At a time of urgency, working with who is available and willing, rather than trying to find the perfect person, we were able to run a reactive campaign.

2. Use Digital Tools

My laptop and phone are the most essential items in my organiser arsenal. Wherever I am, I need to be in constant contact with volunteers. But you can use many other tools to up your game. Here are a few of the tools we used on the Worcester campaign.

For admin, we turned to Trello. It’s a tool where you can create shared, virtual to-do lists and link them to thousands of other tools through Zapier. Organising hundreds of meetings nationwide with thousands of members can be a complete headache, but Trello meant any staffer could pick it.

As MPs across Worcestershire slowly got to grips with the hospital story we used Trello to track news articles and press release, to update which members were holding letter writing sessions and to keep detailed notes on phone calls between our staff and campaigners on the ground.

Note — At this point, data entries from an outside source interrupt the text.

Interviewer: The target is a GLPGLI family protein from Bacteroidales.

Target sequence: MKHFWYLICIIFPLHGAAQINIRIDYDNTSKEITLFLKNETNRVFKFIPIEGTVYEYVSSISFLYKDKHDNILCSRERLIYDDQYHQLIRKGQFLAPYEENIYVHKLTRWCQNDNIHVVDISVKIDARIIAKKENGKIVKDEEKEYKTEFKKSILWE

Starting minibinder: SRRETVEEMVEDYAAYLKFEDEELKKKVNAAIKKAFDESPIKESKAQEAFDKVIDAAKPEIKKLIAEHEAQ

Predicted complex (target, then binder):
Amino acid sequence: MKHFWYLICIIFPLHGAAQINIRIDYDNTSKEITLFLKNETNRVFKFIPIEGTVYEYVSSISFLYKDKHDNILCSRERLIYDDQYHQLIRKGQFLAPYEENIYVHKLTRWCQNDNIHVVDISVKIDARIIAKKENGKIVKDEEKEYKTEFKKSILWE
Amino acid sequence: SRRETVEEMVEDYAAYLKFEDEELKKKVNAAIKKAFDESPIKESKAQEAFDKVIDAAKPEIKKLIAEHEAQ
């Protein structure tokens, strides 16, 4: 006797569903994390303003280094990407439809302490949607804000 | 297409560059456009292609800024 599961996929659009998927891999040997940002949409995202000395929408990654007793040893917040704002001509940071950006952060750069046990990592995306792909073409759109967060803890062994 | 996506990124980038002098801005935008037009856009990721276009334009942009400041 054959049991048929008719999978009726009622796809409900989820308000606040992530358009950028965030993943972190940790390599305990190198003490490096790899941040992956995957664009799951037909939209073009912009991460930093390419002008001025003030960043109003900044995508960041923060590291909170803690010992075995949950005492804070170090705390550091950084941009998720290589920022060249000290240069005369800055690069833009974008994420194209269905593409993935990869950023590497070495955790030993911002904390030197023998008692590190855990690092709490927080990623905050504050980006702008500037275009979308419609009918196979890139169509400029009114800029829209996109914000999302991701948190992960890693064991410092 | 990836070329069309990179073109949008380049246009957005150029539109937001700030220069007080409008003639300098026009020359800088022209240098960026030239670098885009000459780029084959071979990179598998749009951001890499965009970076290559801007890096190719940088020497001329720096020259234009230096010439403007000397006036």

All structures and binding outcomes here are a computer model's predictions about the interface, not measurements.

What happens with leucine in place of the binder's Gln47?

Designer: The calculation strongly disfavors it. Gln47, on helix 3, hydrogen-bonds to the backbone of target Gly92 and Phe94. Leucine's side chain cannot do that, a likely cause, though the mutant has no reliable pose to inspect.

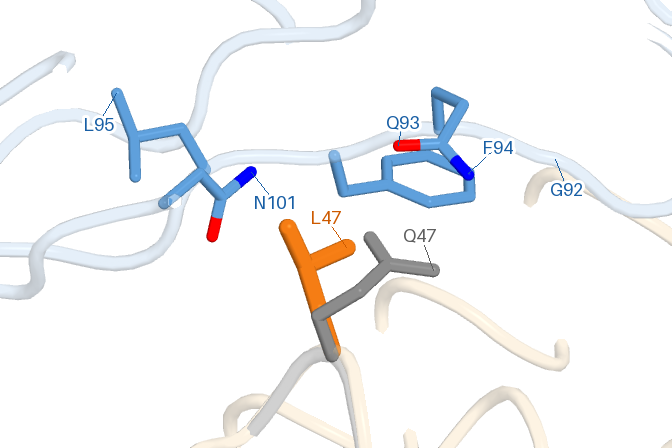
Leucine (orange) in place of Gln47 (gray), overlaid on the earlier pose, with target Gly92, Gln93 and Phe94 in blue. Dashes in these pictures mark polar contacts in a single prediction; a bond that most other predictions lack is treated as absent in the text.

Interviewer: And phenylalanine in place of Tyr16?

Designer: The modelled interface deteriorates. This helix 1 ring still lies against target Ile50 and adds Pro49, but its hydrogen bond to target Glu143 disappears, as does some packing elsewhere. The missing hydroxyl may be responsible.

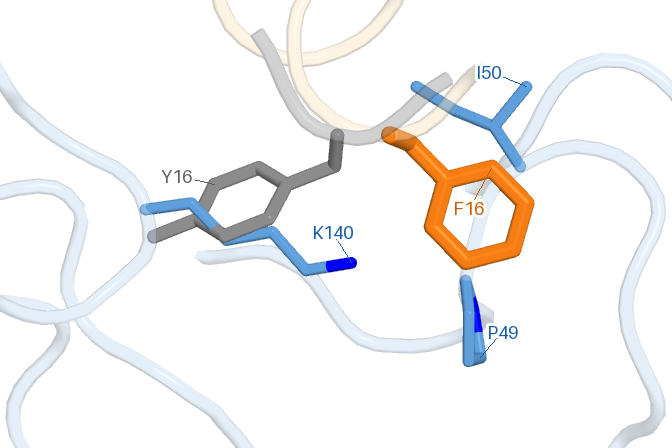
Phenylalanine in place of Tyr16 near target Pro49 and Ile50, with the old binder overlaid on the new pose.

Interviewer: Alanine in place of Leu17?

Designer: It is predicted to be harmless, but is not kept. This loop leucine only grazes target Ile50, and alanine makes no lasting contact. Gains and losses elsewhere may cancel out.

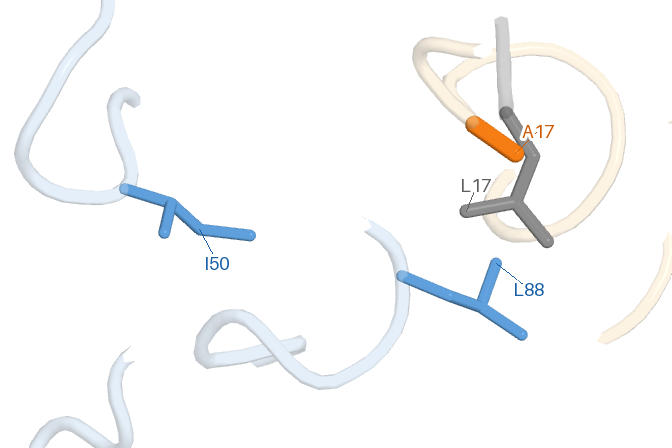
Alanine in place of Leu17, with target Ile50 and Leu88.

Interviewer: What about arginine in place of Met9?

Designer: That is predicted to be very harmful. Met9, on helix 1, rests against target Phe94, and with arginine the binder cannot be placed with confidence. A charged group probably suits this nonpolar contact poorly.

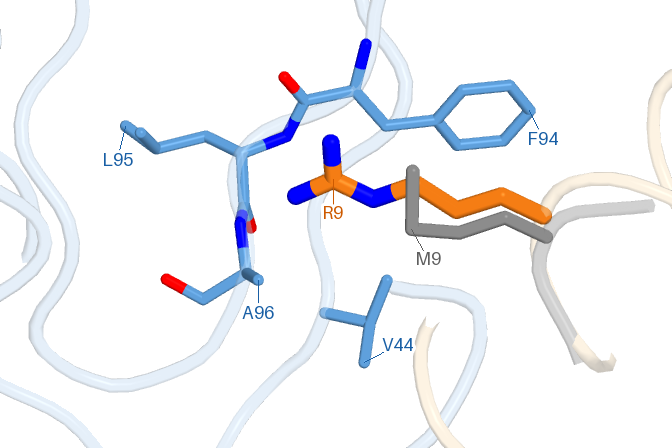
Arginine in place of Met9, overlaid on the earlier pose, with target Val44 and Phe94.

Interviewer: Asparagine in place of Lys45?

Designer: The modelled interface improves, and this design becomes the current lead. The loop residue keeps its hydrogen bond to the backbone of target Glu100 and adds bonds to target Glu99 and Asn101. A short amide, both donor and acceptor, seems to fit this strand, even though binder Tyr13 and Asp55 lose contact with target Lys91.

Every time one of my staff worked with a member to secure a meeting with their MP they could scan a Trello card and see exactly what the MP had said on the issue.

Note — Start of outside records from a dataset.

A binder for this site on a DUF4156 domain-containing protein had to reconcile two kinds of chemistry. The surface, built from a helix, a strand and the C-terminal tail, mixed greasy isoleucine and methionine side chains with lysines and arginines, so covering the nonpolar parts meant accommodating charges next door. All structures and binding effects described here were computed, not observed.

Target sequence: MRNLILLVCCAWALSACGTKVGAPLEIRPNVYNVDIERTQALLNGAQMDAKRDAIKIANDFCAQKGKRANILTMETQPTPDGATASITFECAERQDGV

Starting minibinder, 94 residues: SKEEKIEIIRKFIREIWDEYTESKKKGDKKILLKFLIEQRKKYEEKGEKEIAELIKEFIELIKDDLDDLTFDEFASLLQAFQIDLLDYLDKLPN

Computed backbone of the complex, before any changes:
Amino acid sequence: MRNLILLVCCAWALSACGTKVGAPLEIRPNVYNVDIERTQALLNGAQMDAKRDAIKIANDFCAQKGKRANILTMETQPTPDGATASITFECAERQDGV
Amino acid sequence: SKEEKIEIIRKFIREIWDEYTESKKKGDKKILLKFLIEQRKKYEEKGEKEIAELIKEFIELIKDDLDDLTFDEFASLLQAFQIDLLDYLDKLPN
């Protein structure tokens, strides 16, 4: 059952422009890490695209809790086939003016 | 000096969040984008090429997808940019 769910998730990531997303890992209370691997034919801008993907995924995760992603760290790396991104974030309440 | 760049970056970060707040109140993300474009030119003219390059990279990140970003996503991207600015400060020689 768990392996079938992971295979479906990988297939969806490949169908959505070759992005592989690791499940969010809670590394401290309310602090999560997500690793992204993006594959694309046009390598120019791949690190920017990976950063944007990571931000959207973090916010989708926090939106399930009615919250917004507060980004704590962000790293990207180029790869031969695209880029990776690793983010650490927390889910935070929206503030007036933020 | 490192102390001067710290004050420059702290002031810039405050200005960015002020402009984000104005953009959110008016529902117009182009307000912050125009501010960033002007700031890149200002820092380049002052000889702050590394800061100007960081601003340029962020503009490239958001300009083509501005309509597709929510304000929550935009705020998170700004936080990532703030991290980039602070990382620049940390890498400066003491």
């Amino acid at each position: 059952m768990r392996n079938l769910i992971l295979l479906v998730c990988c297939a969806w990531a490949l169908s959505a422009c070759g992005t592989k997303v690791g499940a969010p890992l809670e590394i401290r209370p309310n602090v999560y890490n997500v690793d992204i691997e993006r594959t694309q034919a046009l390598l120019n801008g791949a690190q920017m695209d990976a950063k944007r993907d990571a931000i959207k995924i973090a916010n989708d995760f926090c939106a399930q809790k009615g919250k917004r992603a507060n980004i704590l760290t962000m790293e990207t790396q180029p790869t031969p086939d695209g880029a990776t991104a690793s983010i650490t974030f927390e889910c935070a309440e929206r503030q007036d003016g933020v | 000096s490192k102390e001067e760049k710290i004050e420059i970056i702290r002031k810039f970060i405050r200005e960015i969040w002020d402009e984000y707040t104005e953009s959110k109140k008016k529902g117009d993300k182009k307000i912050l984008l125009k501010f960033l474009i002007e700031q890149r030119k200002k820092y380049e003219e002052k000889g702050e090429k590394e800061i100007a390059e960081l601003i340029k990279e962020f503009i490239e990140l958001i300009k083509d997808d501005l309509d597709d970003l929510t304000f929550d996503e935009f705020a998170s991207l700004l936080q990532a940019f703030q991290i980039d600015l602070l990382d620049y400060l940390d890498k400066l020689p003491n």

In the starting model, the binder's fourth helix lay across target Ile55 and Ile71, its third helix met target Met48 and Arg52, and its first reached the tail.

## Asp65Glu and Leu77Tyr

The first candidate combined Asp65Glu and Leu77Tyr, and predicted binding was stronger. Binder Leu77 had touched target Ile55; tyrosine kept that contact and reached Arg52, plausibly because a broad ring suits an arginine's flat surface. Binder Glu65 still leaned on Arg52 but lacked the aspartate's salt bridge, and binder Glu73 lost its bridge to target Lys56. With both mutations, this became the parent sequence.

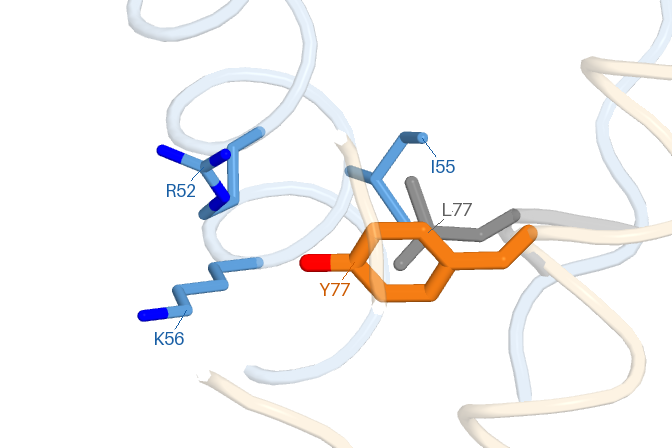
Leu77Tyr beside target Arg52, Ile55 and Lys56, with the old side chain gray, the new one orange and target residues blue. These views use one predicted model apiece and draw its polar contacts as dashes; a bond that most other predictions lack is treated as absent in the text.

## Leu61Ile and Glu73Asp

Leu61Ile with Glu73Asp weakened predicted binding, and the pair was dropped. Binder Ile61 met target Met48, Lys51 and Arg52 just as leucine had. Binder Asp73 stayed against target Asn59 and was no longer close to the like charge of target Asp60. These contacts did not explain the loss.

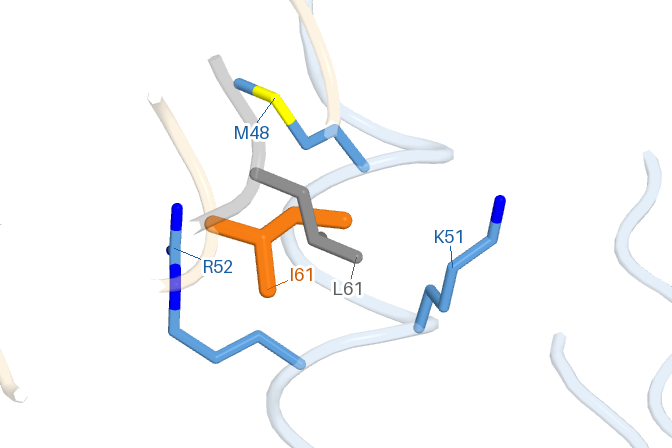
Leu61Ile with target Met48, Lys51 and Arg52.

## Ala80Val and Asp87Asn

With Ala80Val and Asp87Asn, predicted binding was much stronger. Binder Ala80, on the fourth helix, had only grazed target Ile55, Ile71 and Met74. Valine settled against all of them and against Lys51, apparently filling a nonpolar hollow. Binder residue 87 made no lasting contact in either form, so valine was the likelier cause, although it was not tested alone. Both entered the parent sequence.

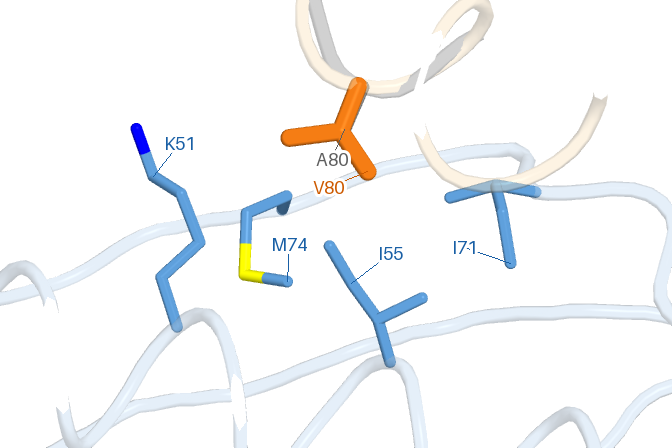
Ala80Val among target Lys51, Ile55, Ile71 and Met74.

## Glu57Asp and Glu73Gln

Organising often works better when its local. If you can pop down to the coffee shop in the middle of the day. But for 38 Degrees who represent 2 million people across the country this cant always happen.

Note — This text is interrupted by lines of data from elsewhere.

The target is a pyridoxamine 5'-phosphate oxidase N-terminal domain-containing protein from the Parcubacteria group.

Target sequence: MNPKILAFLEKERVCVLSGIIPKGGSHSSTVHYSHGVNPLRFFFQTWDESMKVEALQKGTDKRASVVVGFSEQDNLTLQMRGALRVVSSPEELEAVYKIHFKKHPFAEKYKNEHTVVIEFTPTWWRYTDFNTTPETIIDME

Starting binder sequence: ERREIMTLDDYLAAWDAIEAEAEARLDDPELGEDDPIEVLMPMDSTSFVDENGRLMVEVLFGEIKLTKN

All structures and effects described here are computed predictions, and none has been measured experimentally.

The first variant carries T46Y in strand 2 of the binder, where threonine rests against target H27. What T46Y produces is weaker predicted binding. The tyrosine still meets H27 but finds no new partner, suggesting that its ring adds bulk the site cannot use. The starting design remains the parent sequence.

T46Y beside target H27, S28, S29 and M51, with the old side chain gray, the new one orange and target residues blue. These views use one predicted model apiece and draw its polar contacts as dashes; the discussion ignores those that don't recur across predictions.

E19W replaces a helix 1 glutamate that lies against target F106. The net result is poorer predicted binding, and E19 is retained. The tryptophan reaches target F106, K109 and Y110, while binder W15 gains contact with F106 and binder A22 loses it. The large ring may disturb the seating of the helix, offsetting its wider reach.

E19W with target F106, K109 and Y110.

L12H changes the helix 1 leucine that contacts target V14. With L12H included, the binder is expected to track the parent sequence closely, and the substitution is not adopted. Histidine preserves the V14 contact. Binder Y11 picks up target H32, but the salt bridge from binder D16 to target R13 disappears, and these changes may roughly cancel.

When coffee is not an option use Jitsi.

Jitsi is a video conferencing tool which requires no login. This means setting up a meeting or barnstorm with volunteers can be as quick as sending a text. We held regular calls to induct volunteers to the campaign, guide them through how to get a meeting with their MP and keep them connected to each other.

In all of the fast-paced organising and mobilising Ive done over the years, the failure Ive seen time and time again is not creating a trusting relationship with volunteers.

When it looked like the campaign wasn’t going anywhere and the MP refused to meet, we were able to come together online and work out plan B. Trust that the people you are working with know what is best. If things are not working out, be honest. Let volunteers know, and they will support you.

Last, you need a broadcasting tool, and I will offer two. Firstly, Slack. It is essentially your online office. It hands responsibility to volunteers instantly and does away with waiting until your next meeting to chat.

Secondly, a peer-to-peer texting tool. You can now buy these reasonably off the shelf, and I would recommend Spoke or Hustle. They allow you to quickly send information to a volunteer in a natural, personal way, but the beauty is anyone can be on the other end of the message

3. Ask Big

I’ve seen countless organisations shy away from asking their supporters to commit.

There seem to be two camps for supporters: you are either a diehard who needs an official title and job description, or you are there to sign a petition/donate a quid and not be seen again.

These camps don’t leave room for the person who is passionate about an issue that they are willing, for an hour or a few days, to give up their time.

Not every person needs to become a dedicated activist.

If you want to take organising to scale, you must put options out there. The best way to find people is to ask who’s free. Need events set up across the country? Send a Jitsi link and see who joins you. It’s a self-selecting exercise.

Back on the Worcester campaign, I went in hard. The first call I put to John was to ask him to lead the campaign. Asking big from the start meant that when local radio and TV approached us, and MPs wanted face time, John was deeply committed to the campaign. Since that campaign, Johns has taken every campaign action we offer him. He has sown bee-friendly flowers in his garden, lobbied his MP on Brexit and hosted a community picnic to save his local park.

By asking big we got John hooked on campaigning in a way I could have never expected.